Yani Hocam, ben ve arkadaşlarımın kuracağı vakfa o ve benzeri bağış ve yardımların gelmeyeceği, gelemeyeceği açık. Çünkü o kişi ve kurumların bizden elde edecekleri bir menfaat yok. Kısacası, rüşvet almak için illaki “kamu görevlisi” olmaya gerek olmadığı gibi rüşvetin de illa ki resmen kamu görevlisi olan birine verilmesi gerekmiyor.”

Tabii ki bana bir cevap gelmedi. Gelmediği gibi Hayrettin Hoca, kendisinden hayret ettirmeye devam eden fetvavari yazılar yazmayı sürdürdü.

Gelelim bu yazıyı yazmamıza vesile olan konuya… İstanbul Büyükşehir Belediyesi milletten “Emlak”, “Çevre ve Temizlik”, “Tabela” vb. vergiler adı altında topladığı paralarla asli görevlerini yapmak yerine onların bir bölümünü nasıl olur da birtakım dernek ve vakıflara dağıtabilir? Hele de bu ödemeler genele şamil değil de belli gruplar etrafında dönüp duruyorsa?

Bu iş yalnızca İstanbul Büyükşehir Belediyesi ile de sınırlı değil tabii. Bizzat Bülent Arınç, Ankara’nın görevden istifa ettirilen Belediye Başkanı’nın da kamu mallarını malum cemaate “parsel parsel” verdiğini ifade etmişti. Ancak her ne hikmetse kimse onun arkasını aramadı ve Sayın Arınç da susup oturdu.

Hangi belediye ya da hangi kamu kuruluşu olursa olsun, millet kesesinden ağalık yapmamalıdır, bu doğru değildir. Eğer dernek ve vakıflara yardım yapılması gerekiyorsa ve bunun için ayrılmış bir ödenek varsa yürürlükteki kanunlar çerçevesinde kurulan ve amacı dışında faaliyet göstermeyen bütün dernek ve vakıflar eşit olarak faydalandırılmalıdır.

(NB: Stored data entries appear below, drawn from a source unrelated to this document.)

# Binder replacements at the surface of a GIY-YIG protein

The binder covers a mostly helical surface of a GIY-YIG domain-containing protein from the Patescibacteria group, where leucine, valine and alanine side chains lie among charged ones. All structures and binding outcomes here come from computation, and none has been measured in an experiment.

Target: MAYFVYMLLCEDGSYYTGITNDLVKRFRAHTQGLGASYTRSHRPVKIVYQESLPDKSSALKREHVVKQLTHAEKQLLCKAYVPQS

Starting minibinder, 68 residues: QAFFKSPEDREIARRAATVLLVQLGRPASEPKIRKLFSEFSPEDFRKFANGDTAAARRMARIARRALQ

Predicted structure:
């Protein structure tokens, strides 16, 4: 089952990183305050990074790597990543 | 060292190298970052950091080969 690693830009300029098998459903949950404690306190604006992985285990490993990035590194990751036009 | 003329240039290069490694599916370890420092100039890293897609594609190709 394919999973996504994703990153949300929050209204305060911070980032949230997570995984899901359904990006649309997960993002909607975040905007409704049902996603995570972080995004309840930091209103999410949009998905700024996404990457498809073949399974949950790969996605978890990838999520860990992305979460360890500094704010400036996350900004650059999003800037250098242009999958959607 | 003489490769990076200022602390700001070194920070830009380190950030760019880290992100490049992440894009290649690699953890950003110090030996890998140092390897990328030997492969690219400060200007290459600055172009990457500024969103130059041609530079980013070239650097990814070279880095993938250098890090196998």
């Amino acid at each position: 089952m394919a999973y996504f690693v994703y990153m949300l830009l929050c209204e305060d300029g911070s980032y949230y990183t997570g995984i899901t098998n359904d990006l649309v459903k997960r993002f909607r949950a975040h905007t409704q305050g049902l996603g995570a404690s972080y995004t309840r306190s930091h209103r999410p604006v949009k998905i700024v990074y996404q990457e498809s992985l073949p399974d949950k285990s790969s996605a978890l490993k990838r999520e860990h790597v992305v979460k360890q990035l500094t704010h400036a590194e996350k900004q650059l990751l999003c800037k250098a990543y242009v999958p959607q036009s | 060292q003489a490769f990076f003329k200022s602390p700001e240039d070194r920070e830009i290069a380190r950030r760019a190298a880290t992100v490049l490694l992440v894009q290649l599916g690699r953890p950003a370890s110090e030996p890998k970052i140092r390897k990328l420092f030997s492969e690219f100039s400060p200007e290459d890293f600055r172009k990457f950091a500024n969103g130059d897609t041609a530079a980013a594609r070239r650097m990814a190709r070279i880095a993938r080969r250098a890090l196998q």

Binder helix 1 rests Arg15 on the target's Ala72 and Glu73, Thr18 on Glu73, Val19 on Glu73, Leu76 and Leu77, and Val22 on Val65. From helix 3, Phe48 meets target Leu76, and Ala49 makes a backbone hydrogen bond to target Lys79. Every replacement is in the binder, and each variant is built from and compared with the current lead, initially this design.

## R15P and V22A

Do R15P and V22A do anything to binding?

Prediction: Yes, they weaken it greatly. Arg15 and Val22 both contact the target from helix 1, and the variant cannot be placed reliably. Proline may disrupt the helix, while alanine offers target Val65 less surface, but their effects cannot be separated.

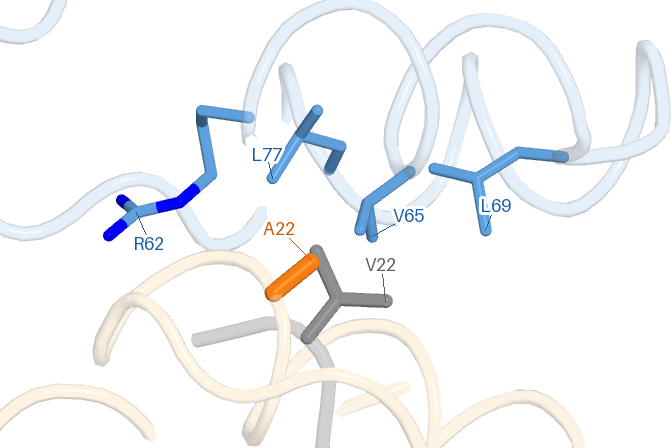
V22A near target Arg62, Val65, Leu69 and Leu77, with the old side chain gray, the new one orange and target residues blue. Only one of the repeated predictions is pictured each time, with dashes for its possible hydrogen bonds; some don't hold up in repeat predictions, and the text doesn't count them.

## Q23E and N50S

Belediyeler ya da kamu kuruluşları, Silifke türküsünde esprili bir dil ve eda ile ifade edildiği gibi, “Buyurun arkadaşlar davetim var benim/Herkes kesesinden yesin içsin/Saltanatım var benim/Aslı yok yaylasında/Bin beş yüz koyunum var benim hey” diyemezler. Belediyelerin yaptığı bir bakıma millet kesesinden Ağalık yapmaktır. Bunu o Silifke Türküsüne göre uyarlayacak olursak Başkanlar, “Yandaşa candaşa millet kesesinden ikramım var da ağalık bende kalsın” demektedirler. Millet kesesinden ağalık yapmanın vebali ise büyüktür. Hele bir de adaletsiz ve tarafgir bir uygulama varsa vay geldi o ağaların başına!